# [TASK REQUIREMENTS]
Transcribe the listing below word for word but skip its images.

╔══

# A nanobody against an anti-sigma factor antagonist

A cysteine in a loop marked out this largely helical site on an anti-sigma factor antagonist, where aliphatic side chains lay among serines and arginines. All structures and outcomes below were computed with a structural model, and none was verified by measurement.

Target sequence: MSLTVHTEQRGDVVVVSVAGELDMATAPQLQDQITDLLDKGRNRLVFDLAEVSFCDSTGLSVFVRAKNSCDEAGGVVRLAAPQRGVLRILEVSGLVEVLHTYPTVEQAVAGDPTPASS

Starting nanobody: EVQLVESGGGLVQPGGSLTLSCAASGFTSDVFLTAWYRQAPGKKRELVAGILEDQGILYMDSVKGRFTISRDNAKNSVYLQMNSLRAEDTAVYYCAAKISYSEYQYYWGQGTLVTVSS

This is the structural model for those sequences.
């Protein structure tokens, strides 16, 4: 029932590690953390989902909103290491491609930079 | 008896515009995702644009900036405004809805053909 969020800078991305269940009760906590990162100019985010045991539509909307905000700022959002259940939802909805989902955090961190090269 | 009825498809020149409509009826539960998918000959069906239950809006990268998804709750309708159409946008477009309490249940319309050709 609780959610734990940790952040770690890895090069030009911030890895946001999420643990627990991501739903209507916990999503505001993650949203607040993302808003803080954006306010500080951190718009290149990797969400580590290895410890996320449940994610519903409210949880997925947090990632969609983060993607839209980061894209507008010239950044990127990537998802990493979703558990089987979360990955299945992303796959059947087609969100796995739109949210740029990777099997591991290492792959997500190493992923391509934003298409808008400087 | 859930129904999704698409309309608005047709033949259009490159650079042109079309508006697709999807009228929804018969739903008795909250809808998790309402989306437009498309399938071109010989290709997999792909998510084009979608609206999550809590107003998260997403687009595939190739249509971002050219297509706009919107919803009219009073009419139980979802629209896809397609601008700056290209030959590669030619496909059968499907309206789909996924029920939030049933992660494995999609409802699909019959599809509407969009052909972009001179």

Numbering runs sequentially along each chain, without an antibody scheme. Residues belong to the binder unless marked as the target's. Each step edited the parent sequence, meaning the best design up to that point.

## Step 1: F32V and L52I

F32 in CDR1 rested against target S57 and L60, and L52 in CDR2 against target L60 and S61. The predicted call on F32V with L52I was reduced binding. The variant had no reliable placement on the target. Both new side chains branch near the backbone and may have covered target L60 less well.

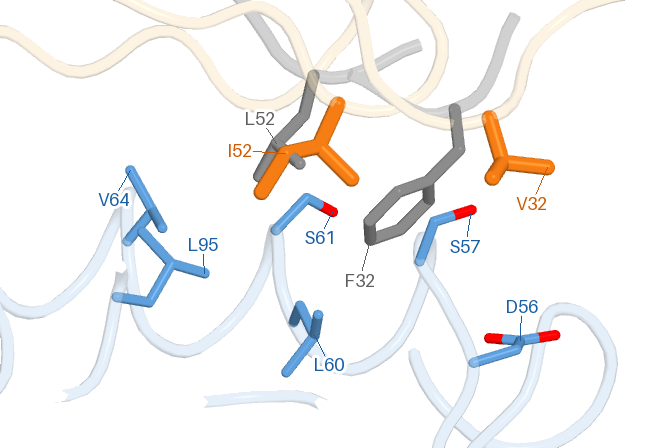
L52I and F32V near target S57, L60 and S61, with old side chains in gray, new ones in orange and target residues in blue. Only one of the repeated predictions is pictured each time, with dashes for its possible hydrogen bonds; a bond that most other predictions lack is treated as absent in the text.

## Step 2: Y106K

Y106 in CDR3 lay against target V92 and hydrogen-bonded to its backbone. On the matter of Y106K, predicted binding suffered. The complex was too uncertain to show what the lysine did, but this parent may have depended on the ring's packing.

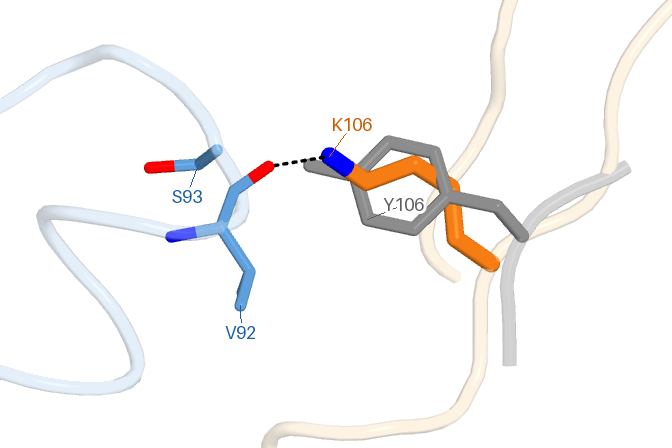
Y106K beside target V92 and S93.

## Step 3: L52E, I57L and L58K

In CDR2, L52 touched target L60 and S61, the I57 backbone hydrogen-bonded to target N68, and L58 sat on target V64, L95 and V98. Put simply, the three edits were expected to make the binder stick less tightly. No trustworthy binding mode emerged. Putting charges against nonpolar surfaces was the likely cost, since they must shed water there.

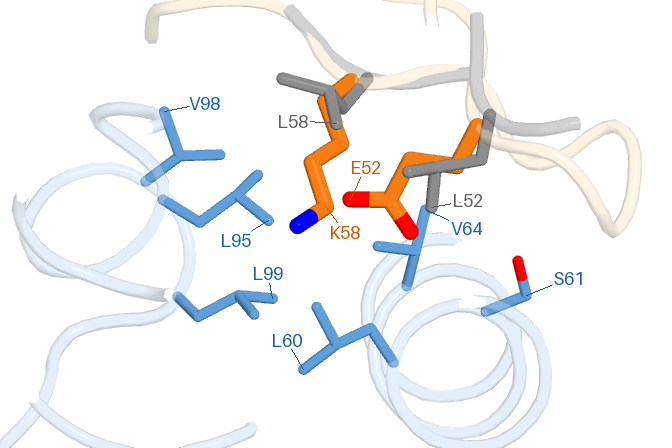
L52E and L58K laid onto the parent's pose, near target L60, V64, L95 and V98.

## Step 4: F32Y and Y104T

╚══

# [REPLY]
# A nanobody against an anti-sigma factor antagonist

A cysteine in a loop marked out this largely helical site on an anti-sigma factor antagonist, where aliphatic side chains lay among serines and arginines. All structures and outcomes below were computed with a structural model, and none was verified by measurement.

Target sequence: MSLTVHTEQRGDVVVVSVAGELDMATAPQLQDQITDLLDKGRNRLVFDLAEVSFCDSTGLSVFVRAKNSCDEAGGVVRLAAPQRGVLRILEVSGLVEVLHTYPTVEQAVAGDPTPASS

Starting nanobody: EVQLVESGGGLVQPGGSLTLSCAASGFTSDVFLTAWYRQAPGKKRELVAGILEDQGILYMDSVKGRFTISRDNAKNSVYLQMNSLRAEDTAVYYCAAKISYSEYQYYWGQGTLVTVSS

This is the structural model for those sequences.
């Protein structure tokens, strides 16, 4: 029932590690953390989902909103290491491609930079 | 008896515009995702644009900036405004809805053909 969020800078991305269940009760906590990162100019985010045991539509909307905000700022959002259940939802909805989902955090961190090269 | 009825498809020149409509009826539960998918000959069906239950809006990268998804709750309708159409946008477009309490249940319309050709 609780959610734990940790952040770690890895090069030009911030890895946001999420643990627990991501739903209507916990999503505001993650949203607040993302808003803080954006306010500080951190718009290149990797969400580590290895410890996320449940994610519903409210949880997925947090990632969609983060993607839209980061894209507008010239950044990127990537998802990493979703558990089987979360990955299945992303796959059947087609969100796995739109949210740029990777099997591991290492792959997500190493992923391509934003298409808008400087 | 859930129904999704698409309309608005047709033949259009490159650079042109079309508006697709999807009228929804018969739903008795909250809808998790309402989306437009498309399938071109010989290709997999792909998510084009979608609206999550809590107003998260997403687009595939190739249509971002050219297509706009919107919803009219009073009419139980979802629209896809397609601008700056290209030959590669030619496909059968499907309206789909996924029920939030049933992660494995999609409802699909019959599809509407969009052909972009001179």

Numbering runs sequentially along each chain, without an antibody scheme. Residues belong to the binder unless marked as the target's. Each step edited the parent sequence, meaning the best design up to that point.

## Step 1: F32V and L52I

F32 in CDR1 rested against target S57 and L60, and L52 in CDR2 against target L60 and S61. The predicted call on F32V with L52I was reduced binding. The variant had no reliable placement on the target. Both new side chains branch near the backbone and may have covered target L60 less well.

L52I and F32V near target S57, L60 and S61, with old side chains in gray, new ones in orange and target residues in blue. Only one of the repeated predictions is pictured each time, with dashes for its possible hydrogen bonds; a bond that most other predictions lack is treated as absent in the text.

## Step 2: Y106K

Y106 in CDR3 lay against target V92 and hydrogen-bonded to its backbone. On the matter of Y106K, predicted binding suffered. The complex was too uncertain to show what the lysine did, but this parent may have depended on the ring's packing.

Y106K beside target V92 and S93.

## Step 3: L52E, I57L and L58K

In CDR2, L52 touched target L60 and S61, the I57 backbone hydrogen-bonded to target N68, and L58 sat on target V64, L95 and V98. Put simply, the three edits were expected to make the binder stick less tightly. No trustworthy binding mode emerged. Putting charges against nonpolar surfaces was the likely cost, since they must shed water there.

L52E and L58K laid onto the parent's pose, near target L60, V64, L95 and V98.

## Step 4: F32Y and Y104T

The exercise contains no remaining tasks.